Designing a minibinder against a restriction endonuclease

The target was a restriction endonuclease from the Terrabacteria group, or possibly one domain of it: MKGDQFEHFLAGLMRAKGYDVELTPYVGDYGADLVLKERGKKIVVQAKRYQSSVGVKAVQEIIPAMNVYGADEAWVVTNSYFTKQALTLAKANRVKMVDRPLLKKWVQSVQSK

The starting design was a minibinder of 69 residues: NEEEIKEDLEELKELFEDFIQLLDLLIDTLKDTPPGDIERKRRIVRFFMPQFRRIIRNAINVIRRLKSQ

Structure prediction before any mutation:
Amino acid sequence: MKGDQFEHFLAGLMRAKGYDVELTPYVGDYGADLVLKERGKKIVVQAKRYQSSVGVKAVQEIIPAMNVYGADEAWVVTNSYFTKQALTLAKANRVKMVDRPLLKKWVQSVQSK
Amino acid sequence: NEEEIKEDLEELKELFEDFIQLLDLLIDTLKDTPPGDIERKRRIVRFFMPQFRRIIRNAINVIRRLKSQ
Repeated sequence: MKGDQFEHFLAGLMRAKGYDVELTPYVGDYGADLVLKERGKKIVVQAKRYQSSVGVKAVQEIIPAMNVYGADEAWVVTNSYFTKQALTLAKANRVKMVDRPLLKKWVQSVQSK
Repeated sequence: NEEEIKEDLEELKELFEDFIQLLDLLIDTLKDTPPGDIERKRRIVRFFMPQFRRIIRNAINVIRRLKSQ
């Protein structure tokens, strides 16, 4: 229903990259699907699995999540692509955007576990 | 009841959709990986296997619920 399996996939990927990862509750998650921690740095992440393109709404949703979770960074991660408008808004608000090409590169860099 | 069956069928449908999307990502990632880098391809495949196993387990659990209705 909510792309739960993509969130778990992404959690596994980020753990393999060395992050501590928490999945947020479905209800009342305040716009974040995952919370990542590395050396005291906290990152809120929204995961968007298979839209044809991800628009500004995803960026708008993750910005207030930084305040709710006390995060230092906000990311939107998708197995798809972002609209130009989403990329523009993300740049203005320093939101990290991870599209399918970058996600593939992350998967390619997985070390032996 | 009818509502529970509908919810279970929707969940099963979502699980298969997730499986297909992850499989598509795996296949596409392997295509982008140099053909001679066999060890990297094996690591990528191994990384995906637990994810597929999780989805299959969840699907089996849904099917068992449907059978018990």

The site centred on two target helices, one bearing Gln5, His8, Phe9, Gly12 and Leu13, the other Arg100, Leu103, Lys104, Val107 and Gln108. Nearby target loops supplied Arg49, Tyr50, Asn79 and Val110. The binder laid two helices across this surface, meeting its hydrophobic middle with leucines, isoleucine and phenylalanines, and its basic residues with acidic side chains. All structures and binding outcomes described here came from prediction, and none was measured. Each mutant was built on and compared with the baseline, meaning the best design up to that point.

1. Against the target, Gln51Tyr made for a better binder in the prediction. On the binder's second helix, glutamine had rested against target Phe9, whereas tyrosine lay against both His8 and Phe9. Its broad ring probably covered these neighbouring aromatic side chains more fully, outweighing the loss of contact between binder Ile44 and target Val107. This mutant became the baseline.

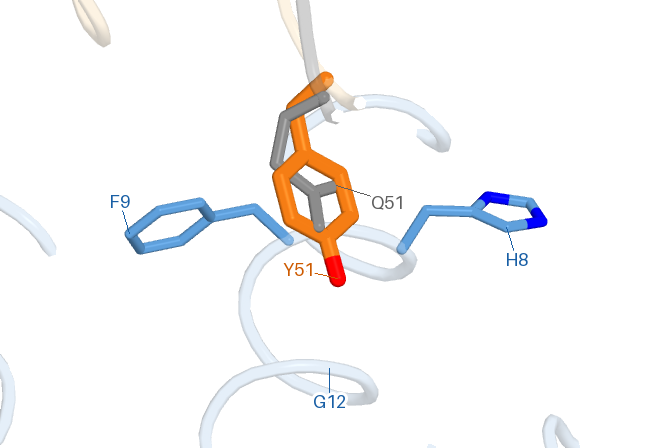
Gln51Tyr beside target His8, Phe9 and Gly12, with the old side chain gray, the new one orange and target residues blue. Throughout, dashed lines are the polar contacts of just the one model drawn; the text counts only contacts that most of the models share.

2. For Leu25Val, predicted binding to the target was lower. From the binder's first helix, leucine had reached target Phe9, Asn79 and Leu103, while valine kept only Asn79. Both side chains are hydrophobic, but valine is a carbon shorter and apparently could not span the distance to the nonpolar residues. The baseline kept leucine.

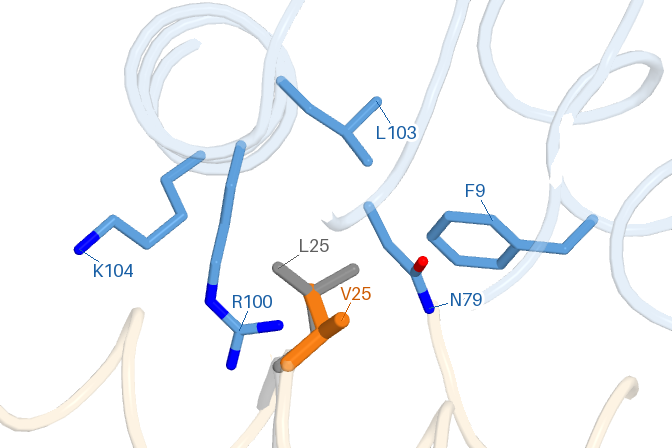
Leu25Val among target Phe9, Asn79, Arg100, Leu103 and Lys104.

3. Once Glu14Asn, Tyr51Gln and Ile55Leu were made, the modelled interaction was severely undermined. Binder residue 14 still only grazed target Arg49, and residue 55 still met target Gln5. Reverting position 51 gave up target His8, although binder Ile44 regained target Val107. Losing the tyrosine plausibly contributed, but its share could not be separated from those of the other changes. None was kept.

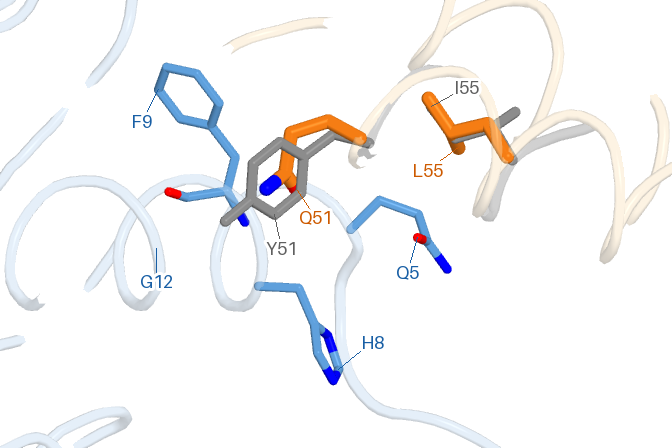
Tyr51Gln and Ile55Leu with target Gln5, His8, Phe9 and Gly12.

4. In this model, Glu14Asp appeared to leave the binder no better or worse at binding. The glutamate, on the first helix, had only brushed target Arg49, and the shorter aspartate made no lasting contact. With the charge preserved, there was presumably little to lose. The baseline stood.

:: Requirement ::
Print only the lines running from the line that contains "2. For Leu25Val, predicted" to the final line of the listing, both included. Omit every picture.

:: Answer for the task ::
2. For Leu25Val, predicted binding to the target was lower. From the binder's first helix, leucine had reached target Phe9, Asn79 and Leu103, while valine kept only Asn79. Both side chains are hydrophobic, but valine is a carbon shorter and apparently could not span the distance to the nonpolar residues. The baseline kept leucine.

Leu25Val among target Phe9, Asn79, Arg100, Leu103 and Lys104.

3. Once Glu14Asn, Tyr51Gln and Ile55Leu were made, the modelled interaction was severely undermined. Binder residue 14 still only grazed target Arg49, and residue 55 still met target Gln5. Reverting position 51 gave up target His8, although binder Ile44 regained target Val107. Losing the tyrosine plausibly contributed, but its share could not be separated from those of the other changes. None was kept.

Tyr51Gln and Ile55Leu with target Gln5, His8, Phe9 and Gly12.

4. In this model, Glu14Asp appeared to leave the binder no better or worse at binding. The glutamate, on the first helix, had only brushed target Arg49, and the shorter aspartate made no lasting contact. With the charge preserved, there was presumably little to lose. The baseline stood.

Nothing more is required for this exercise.